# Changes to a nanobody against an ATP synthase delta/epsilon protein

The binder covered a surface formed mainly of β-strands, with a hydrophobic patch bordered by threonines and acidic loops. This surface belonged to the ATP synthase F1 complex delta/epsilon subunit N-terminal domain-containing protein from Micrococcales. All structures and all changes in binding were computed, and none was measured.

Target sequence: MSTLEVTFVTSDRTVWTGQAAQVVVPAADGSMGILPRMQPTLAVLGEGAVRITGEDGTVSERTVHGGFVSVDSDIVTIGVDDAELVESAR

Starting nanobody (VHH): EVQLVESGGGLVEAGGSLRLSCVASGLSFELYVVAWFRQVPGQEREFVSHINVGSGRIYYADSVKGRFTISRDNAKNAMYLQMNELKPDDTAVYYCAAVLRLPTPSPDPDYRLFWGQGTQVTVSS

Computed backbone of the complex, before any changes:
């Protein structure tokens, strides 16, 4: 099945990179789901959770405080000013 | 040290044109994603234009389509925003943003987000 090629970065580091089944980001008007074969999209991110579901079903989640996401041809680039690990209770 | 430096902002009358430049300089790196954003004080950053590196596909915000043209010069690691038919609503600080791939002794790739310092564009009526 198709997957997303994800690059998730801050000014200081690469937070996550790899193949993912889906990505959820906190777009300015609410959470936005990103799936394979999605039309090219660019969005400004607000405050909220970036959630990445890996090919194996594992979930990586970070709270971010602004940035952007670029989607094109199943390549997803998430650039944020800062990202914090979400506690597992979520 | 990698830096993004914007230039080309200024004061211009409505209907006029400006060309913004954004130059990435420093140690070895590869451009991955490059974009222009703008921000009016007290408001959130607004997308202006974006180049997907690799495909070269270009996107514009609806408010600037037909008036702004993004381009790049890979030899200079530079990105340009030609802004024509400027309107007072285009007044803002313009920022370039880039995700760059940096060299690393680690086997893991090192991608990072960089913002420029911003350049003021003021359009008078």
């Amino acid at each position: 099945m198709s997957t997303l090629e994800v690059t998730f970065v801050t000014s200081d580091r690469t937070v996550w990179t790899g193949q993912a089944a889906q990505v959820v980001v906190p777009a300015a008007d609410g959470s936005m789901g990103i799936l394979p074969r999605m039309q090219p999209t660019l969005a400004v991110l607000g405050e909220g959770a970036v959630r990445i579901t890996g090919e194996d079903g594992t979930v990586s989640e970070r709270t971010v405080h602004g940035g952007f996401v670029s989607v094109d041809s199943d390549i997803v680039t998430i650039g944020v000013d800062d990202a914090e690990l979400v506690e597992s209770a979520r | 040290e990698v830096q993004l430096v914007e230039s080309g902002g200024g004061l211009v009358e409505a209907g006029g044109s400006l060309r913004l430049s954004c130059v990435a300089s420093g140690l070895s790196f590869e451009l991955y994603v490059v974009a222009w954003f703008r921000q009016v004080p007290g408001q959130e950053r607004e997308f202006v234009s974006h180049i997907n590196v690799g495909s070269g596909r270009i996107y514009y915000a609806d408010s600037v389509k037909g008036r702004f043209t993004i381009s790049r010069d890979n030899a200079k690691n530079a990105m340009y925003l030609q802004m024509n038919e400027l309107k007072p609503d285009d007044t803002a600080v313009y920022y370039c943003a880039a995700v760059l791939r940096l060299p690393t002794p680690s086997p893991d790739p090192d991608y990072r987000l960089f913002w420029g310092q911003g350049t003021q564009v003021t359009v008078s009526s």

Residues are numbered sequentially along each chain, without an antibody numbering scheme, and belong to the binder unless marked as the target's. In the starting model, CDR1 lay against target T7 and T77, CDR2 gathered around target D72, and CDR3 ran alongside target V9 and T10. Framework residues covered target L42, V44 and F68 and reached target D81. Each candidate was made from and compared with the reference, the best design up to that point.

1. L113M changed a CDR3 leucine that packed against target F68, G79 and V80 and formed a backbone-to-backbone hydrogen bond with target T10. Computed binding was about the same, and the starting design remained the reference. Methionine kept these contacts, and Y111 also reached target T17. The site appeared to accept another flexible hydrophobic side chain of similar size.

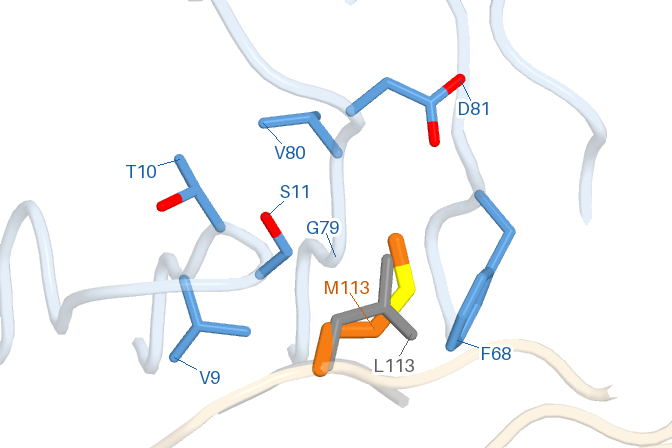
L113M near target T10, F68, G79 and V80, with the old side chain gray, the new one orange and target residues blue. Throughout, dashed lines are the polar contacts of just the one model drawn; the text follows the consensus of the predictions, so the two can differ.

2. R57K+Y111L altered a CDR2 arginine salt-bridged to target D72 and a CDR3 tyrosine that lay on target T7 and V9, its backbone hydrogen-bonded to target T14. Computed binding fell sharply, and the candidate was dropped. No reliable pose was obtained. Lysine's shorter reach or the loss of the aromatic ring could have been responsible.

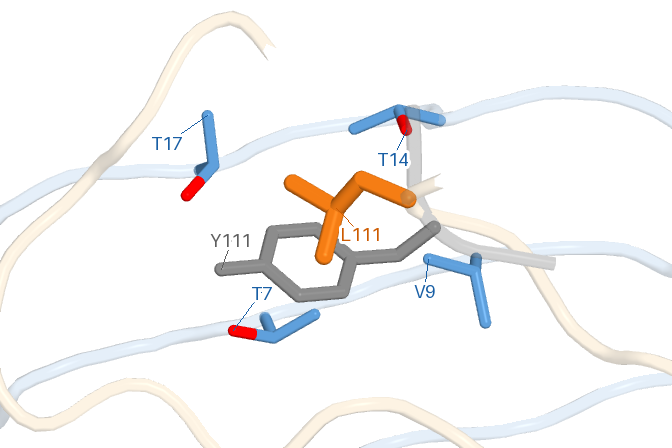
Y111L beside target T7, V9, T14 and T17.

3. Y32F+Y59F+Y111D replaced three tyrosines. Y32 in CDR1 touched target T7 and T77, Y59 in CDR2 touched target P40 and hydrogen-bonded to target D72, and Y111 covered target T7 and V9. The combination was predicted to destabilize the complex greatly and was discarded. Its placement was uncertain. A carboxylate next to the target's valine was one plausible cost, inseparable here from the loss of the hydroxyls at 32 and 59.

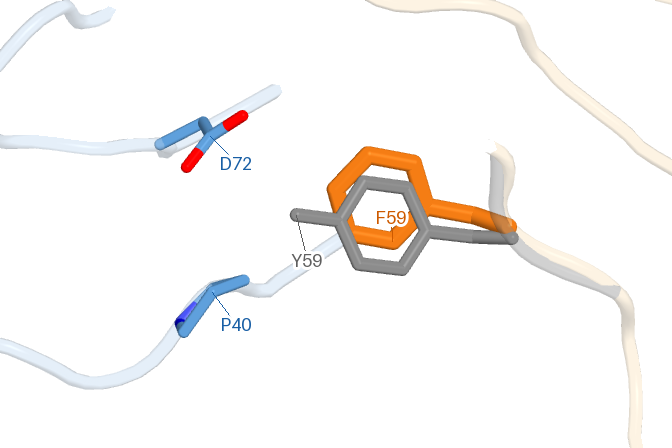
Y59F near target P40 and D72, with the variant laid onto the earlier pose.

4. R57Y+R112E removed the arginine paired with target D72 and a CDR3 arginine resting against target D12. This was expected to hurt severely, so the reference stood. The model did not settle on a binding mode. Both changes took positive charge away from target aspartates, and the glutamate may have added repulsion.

__________

#### GOAL OF THE EXERCISE
Find the word "near" in the entries above, then copy each line that holds it.

#### TASK RESULT
L113M near target T10, F68, G79 and V80, with the old side chain gray, the new one orange and target residues blue. Throughout, dashed lines are the polar contacts of just the one model drawn; the text follows the consensus of the predictions, so the two can differ.
Y59F near target P40 and D72, with the variant laid onto the earlier pose.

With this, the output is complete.